Skip every picture and copy only the lines from the one containing "What HC R50N, Y52K" to the final line of the records below.

*** Opening GIVEN RECORDS ***

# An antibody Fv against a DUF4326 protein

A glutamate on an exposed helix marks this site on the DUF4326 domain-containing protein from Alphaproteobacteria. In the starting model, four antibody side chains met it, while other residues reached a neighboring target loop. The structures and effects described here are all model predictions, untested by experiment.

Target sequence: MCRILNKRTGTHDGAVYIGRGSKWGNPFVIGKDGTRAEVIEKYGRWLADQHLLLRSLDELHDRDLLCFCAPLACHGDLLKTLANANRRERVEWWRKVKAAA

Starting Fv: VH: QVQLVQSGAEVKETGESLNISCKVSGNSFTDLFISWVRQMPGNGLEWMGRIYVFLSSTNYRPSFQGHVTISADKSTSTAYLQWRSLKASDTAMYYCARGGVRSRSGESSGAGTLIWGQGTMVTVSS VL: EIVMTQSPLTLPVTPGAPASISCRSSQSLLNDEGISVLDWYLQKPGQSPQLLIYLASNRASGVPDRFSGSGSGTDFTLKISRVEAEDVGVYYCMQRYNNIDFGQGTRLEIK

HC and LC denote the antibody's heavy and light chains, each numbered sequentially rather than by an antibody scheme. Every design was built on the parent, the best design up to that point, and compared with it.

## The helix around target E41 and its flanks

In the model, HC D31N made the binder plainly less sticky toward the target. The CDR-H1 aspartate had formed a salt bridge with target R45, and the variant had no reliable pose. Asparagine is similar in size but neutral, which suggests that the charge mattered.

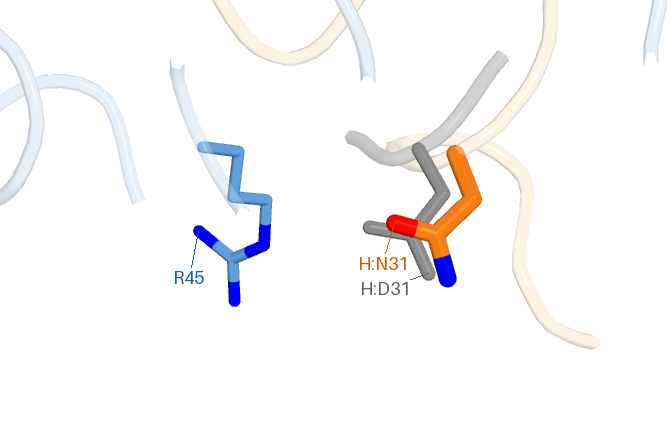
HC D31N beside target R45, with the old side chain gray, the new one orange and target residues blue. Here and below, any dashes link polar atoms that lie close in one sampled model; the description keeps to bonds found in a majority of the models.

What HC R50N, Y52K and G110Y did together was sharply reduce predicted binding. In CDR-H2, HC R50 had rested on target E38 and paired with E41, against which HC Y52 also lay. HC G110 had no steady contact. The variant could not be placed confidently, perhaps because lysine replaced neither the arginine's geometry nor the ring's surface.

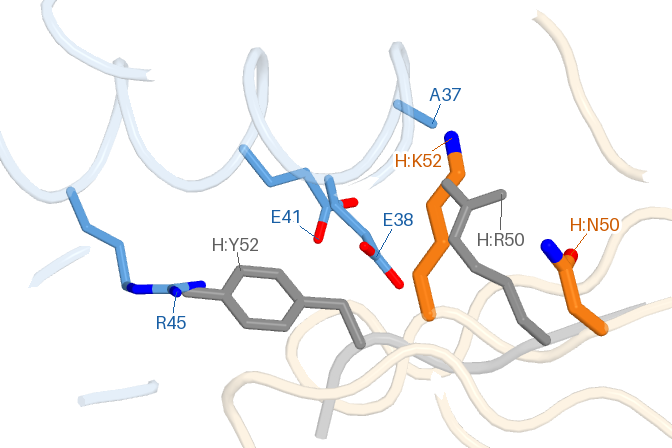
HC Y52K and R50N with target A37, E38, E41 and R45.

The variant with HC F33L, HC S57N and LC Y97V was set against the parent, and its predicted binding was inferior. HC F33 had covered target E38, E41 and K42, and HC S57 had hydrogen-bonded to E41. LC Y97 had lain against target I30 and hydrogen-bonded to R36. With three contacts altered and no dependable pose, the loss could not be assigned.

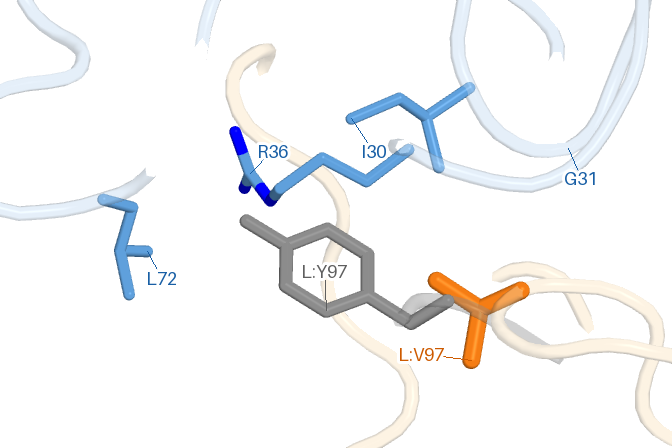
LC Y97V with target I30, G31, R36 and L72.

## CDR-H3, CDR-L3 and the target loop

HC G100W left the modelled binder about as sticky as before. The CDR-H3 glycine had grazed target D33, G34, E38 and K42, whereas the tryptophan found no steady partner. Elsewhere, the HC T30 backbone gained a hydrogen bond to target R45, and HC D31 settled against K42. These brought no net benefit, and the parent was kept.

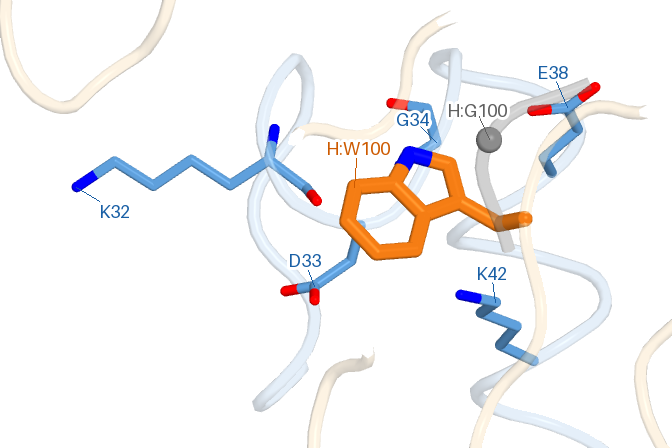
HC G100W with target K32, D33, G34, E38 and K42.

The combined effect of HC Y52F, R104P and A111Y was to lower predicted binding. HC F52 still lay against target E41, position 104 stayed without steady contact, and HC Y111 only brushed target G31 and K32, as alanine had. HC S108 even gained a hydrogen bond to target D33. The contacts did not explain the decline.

*** Closing GIVEN RECORDS ***

*RESPONSE TO THE TASK:*
What HC R50N, Y52K and G110Y did together was sharply reduce predicted binding. In CDR-H2, HC R50 had rested on target E38 and paired with E41, against which HC Y52 also lay. HC G110 had no steady contact. The variant could not be placed confidently, perhaps because lysine replaced neither the arginine's geometry nor the ring's surface.

HC Y52K and R50N with target A37, E38, E41 and R45.

The variant with HC F33L, HC S57N and LC Y97V was set against the parent, and its predicted binding was inferior. HC F33 had covered target E38, E41 and K42, and HC S57 had hydrogen-bonded to E41. LC Y97 had lain against target I30 and hydrogen-bonded to R36. With three contacts altered and no dependable pose, the loss could not be assigned.

LC Y97V with target I30, G31, R36 and L72.

## CDR-H3, CDR-L3 and the target loop

HC G100W left the modelled binder about as sticky as before. The CDR-H3 glycine had grazed target D33, G34, E38 and K42, whereas the tryptophan found no steady partner. Elsewhere, the HC T30 backbone gained a hydrogen bond to target R45, and HC D31 settled against K42. These brought no net benefit, and the parent was kept.

HC G100W with target K32, D33, G34, E38 and K42.

The combined effect of HC Y52F, R104P and A111Y was to lower predicted binding. HC F52 still lay against target E41, position 104 stayed without steady contact, and HC Y111 only brushed target G31 and K32, as alanine had. HC S108 even gained a hydrogen bond to target D33. The contacts did not explain the decline.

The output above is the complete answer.